◆ ASSIGNMENT: Nothing below is to be printed except the lines between the line holding "Structures and binding" and the line holding "## Design 2: F54Y", inclusive, each exactly as it appears.

Dataset excerpts
= = = = = = =
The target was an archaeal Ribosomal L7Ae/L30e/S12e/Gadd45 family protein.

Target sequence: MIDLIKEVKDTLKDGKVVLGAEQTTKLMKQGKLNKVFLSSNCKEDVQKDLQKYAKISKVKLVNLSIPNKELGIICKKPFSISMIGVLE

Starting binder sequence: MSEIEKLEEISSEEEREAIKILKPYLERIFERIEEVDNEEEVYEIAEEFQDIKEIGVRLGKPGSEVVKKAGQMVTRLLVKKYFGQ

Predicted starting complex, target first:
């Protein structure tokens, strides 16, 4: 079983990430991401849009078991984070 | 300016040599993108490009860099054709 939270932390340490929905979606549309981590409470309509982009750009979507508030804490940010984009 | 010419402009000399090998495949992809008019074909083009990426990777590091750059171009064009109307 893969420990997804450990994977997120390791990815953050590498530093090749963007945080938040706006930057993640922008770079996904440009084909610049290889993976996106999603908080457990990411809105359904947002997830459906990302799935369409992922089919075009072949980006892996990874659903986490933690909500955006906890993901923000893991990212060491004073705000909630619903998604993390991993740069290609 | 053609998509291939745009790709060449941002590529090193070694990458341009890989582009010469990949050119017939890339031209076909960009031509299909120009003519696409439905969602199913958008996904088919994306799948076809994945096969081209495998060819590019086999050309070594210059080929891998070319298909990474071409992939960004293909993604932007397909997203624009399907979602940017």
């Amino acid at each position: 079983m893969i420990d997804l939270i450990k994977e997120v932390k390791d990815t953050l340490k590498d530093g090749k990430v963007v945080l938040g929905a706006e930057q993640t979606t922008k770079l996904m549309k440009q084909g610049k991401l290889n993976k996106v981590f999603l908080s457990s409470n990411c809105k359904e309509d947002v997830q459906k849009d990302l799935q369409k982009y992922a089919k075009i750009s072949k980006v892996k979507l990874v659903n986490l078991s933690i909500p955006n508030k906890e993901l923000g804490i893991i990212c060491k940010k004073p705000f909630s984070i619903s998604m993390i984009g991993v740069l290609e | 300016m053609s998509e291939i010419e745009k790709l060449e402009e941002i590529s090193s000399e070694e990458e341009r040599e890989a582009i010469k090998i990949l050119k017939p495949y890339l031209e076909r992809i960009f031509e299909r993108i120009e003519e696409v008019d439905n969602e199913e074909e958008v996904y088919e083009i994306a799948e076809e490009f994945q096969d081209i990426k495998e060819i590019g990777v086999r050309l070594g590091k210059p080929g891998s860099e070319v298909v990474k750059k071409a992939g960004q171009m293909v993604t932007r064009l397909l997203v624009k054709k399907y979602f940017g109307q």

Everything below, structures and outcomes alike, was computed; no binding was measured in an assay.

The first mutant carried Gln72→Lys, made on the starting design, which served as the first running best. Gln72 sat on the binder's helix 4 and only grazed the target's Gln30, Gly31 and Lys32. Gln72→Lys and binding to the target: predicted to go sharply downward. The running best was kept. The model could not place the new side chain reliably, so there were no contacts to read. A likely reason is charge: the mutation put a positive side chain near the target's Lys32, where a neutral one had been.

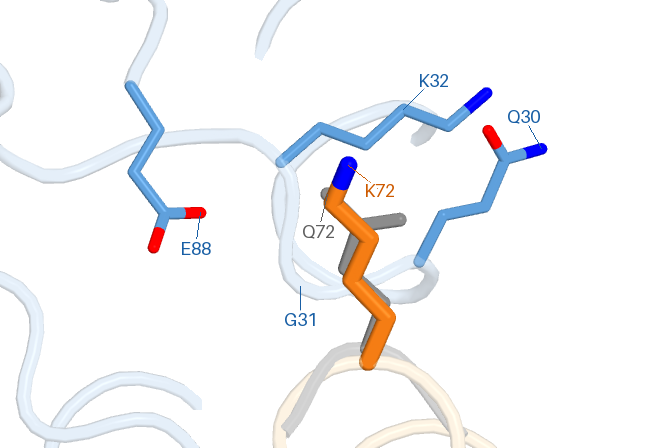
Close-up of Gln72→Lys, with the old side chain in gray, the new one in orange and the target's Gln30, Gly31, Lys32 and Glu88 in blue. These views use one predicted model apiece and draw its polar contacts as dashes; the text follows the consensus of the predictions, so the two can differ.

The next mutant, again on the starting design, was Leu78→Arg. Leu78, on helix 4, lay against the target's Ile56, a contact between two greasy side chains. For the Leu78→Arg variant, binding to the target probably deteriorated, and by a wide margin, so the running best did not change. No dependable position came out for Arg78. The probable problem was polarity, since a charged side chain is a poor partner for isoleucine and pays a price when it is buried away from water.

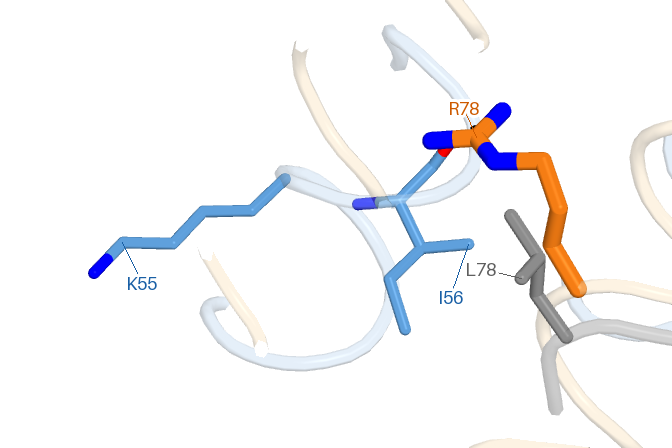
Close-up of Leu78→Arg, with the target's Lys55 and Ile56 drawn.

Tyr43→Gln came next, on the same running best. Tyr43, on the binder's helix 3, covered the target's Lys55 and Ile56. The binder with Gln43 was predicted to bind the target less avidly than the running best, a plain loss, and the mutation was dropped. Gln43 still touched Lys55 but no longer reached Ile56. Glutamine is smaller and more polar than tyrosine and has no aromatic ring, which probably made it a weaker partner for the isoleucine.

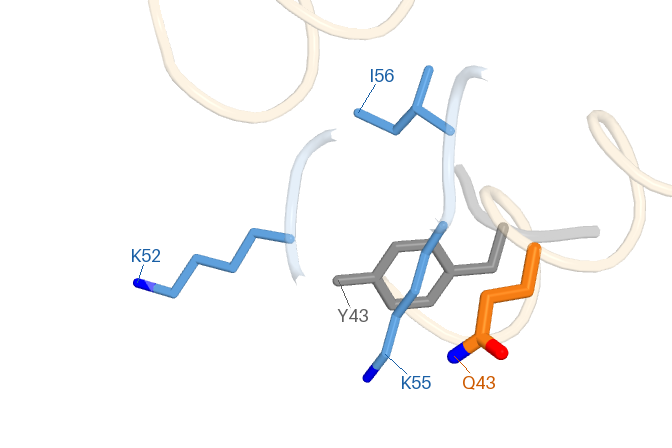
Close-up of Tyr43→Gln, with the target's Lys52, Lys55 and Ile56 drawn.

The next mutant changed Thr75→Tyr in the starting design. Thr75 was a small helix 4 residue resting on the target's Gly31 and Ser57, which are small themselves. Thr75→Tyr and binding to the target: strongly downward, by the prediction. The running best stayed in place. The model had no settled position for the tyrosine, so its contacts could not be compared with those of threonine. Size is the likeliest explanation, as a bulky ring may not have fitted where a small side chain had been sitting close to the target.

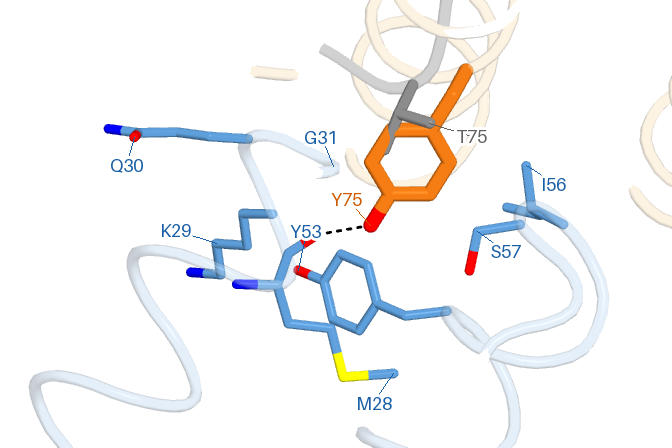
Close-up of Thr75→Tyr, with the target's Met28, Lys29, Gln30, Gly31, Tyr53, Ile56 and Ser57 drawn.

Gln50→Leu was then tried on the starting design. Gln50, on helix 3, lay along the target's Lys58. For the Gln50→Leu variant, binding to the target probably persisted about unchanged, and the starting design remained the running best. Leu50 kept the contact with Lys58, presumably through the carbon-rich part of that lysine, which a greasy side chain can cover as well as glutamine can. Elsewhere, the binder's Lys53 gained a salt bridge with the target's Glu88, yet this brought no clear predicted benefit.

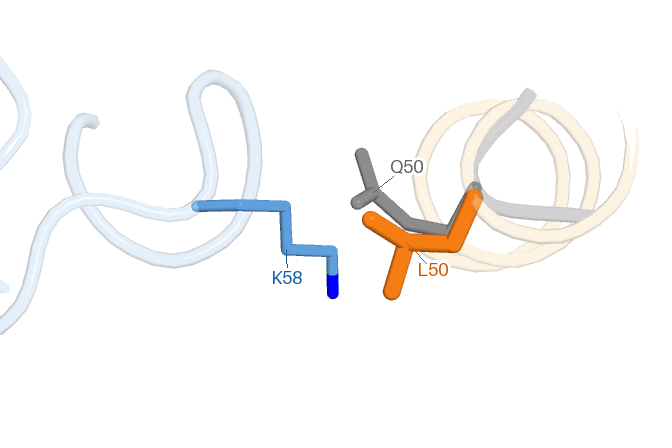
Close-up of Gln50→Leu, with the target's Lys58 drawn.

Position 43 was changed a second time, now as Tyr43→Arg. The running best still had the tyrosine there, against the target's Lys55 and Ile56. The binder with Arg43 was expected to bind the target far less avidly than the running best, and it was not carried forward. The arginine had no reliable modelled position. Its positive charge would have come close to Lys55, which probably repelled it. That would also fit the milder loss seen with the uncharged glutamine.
= = = = = = =
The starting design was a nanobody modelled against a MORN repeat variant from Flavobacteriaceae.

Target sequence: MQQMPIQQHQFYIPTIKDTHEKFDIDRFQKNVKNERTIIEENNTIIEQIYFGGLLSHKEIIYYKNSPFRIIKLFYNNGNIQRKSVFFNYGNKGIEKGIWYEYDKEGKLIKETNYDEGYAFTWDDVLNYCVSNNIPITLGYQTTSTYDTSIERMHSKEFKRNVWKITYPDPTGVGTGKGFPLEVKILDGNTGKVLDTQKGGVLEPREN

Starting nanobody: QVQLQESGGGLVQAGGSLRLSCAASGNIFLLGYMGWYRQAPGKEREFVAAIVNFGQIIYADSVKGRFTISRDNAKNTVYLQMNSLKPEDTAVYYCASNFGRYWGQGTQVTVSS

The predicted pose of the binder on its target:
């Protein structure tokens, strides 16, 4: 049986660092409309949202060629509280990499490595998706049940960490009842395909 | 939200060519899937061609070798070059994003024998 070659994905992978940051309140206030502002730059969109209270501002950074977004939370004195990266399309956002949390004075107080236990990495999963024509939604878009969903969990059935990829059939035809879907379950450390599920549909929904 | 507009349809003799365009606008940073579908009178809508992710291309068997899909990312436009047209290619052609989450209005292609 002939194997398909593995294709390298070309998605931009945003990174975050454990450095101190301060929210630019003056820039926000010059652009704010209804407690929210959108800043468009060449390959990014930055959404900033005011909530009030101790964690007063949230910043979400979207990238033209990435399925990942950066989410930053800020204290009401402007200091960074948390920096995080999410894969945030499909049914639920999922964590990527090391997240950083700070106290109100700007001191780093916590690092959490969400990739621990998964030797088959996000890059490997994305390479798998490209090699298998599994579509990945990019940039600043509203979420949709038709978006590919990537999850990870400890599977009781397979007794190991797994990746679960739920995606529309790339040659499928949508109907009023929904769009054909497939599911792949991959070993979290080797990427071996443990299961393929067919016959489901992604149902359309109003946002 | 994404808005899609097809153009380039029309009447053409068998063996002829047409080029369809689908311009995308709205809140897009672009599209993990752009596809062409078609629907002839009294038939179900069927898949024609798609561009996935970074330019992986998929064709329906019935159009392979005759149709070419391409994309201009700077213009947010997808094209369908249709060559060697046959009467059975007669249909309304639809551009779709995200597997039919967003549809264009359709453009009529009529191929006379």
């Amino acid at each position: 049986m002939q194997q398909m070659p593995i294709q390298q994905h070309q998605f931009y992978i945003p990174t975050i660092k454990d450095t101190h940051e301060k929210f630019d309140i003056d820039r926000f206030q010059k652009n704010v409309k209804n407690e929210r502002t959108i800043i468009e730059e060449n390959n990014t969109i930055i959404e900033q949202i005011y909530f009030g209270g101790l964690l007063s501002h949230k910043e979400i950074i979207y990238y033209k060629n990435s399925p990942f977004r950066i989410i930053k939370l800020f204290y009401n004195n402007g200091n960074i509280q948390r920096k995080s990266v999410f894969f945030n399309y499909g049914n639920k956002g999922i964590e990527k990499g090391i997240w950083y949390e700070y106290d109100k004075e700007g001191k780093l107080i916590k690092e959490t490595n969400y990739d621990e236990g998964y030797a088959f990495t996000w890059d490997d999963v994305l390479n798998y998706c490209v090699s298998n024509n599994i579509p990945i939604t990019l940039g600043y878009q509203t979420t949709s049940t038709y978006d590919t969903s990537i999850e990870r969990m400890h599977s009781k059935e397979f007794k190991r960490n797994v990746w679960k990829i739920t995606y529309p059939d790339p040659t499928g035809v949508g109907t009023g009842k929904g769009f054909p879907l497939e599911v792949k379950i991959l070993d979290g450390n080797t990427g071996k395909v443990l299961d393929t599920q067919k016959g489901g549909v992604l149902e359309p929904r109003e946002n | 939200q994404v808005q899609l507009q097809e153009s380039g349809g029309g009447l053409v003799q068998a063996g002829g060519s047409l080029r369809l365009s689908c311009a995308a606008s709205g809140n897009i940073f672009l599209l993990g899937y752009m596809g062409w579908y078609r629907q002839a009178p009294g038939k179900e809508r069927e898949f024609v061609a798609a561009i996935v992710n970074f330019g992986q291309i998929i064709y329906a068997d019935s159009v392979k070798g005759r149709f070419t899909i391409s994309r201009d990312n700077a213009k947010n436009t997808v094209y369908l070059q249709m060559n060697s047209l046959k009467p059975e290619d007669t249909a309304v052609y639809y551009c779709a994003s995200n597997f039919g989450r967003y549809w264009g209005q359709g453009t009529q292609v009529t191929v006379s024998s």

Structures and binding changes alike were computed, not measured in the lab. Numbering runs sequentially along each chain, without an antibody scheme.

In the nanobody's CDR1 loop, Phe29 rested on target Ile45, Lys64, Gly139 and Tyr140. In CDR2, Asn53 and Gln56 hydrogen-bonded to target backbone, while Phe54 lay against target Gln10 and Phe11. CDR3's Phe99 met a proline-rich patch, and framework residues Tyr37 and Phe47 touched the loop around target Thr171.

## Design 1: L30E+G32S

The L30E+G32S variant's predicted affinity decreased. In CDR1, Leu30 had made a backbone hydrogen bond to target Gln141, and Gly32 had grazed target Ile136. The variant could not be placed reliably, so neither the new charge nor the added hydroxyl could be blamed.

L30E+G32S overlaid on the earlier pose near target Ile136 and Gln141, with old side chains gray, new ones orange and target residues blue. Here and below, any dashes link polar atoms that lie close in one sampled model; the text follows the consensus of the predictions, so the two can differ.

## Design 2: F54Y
= = = = = = =
◆ FINISHED TASK:
Structures and binding changes alike were computed, not measured in the lab. Numbering runs sequentially along each chain, without an antibody scheme.

In the nanobody's CDR1 loop, Phe29 rested on target Ile45, Lys64, Gly139 and Tyr140. In CDR2, Asn53 and Gln56 hydrogen-bonded to target backbone, while Phe54 lay against target Gln10 and Phe11. CDR3's Phe99 met a proline-rich patch, and framework residues Tyr37 and Phe47 touched the loop around target Thr171.

## Design 1: L30E+G32S

The L30E+G32S variant's predicted affinity decreased. In CDR1, Leu30 had made a backbone hydrogen bond to target Gln141, and Gly32 had grazed target Ile136. The variant could not be placed reliably, so neither the new charge nor the added hydroxyl could be blamed.

L30E+G32S overlaid on the earlier pose near target Ile136 and Gln141, with old side chains gray, new ones orange and target residues blue. Here and below, any dashes link polar atoms that lie close in one sampled model; the text follows the consensus of the predictions, so the two can differ.

## Design 2: F54Y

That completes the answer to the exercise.